Saved data entries:
.....
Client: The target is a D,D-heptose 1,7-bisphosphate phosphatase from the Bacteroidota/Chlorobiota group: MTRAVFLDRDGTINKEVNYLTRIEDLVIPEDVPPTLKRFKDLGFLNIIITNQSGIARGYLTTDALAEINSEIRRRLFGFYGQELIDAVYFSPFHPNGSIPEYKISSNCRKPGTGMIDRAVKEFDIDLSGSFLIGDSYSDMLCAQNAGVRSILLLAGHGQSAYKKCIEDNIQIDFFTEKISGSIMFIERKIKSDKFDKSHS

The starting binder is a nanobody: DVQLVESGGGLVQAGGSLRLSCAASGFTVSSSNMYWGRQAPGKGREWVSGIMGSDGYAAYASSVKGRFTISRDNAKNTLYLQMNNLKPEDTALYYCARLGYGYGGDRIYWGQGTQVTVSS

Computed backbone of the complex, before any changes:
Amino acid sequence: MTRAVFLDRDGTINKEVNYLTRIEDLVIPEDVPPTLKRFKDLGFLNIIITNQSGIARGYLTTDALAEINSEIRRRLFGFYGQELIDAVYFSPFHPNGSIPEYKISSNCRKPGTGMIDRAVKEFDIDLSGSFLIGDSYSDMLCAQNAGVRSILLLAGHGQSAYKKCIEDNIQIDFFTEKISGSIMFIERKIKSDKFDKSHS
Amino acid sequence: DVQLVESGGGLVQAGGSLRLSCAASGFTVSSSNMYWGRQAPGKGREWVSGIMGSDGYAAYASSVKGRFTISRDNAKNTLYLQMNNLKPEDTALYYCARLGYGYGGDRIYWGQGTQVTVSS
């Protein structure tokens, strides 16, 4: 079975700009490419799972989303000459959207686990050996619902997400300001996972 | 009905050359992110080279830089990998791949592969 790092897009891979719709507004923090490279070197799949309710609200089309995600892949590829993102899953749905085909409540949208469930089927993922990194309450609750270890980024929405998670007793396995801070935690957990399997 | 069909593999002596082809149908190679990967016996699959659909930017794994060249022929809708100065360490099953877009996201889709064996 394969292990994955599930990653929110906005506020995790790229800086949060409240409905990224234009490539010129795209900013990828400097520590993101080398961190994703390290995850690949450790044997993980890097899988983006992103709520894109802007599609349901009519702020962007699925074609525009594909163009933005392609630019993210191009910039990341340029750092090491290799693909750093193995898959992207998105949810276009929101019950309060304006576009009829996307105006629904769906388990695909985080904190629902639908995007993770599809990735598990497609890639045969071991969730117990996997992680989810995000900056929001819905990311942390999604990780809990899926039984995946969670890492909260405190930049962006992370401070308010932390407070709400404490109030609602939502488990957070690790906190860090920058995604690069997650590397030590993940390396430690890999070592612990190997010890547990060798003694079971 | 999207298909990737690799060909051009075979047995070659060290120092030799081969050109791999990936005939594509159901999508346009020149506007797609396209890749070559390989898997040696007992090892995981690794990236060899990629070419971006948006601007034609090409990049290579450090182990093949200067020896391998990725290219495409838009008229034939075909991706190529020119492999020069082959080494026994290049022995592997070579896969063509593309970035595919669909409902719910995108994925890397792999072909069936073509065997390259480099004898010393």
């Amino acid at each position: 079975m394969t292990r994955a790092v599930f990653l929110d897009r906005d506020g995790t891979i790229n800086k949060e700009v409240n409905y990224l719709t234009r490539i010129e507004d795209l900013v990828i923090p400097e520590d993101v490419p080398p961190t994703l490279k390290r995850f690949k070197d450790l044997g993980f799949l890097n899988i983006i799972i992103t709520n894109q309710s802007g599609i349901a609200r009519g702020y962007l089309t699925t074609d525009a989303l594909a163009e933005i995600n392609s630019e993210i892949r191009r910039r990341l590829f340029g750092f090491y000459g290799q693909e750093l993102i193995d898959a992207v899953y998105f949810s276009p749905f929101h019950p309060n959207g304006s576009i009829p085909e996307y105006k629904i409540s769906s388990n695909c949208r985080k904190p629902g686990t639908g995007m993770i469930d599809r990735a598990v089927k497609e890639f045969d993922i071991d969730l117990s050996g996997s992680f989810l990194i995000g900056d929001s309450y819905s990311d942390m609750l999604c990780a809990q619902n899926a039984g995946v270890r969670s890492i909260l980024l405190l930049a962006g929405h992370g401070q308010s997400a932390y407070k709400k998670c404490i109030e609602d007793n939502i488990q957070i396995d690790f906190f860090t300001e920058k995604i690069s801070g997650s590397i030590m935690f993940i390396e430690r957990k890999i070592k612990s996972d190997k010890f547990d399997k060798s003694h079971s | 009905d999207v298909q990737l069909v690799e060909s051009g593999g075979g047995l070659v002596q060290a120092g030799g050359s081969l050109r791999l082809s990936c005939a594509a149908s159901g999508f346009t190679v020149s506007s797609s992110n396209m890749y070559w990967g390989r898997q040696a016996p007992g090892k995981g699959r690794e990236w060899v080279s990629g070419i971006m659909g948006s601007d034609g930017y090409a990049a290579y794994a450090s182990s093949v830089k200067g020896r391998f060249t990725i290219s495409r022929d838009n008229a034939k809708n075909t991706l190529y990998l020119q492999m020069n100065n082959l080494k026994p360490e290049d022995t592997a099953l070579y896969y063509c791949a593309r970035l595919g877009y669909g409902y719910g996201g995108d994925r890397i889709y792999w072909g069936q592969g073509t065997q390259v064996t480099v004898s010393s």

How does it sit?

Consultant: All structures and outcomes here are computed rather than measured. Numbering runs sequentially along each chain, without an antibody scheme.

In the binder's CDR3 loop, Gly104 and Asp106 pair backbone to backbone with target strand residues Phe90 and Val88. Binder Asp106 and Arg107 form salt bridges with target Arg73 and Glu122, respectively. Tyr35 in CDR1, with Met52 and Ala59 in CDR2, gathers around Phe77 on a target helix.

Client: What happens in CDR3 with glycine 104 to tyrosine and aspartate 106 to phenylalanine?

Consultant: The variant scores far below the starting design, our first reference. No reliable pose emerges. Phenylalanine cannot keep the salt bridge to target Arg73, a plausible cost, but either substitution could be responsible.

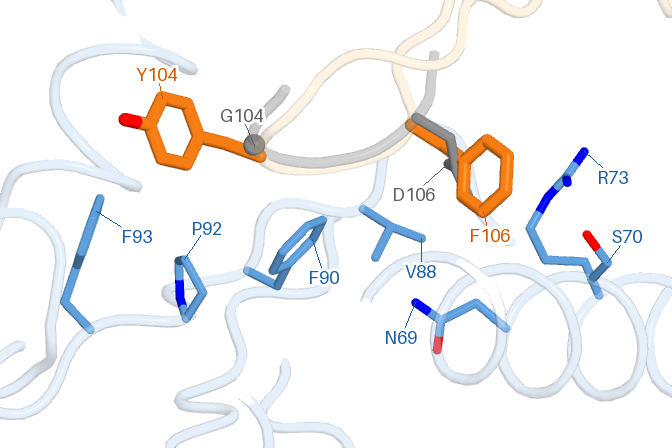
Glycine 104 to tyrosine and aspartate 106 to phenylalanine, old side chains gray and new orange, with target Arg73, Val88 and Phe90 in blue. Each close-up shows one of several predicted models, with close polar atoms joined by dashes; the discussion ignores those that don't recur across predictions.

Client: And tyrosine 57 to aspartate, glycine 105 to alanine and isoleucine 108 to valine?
.....
REQUIRED ACTION:
Set down exactly the lines from the one that contains "Glycine 104 to tyrosine and aspartate 106 to phenylalanine, old" to the final line above, both included, and nothing more.

ANSWER SECTION:
Glycine 104 to tyrosine and aspartate 106 to phenylalanine, old side chains gray and new orange, with target Arg73, Val88 and Phe90 in blue. Each close-up shows one of several predicted models, with close polar atoms joined by dashes; the discussion ignores those that don't recur across predictions.

Client: And tyrosine 57 to aspartate, glycine 105 to alanine and isoleucine 108 to valine?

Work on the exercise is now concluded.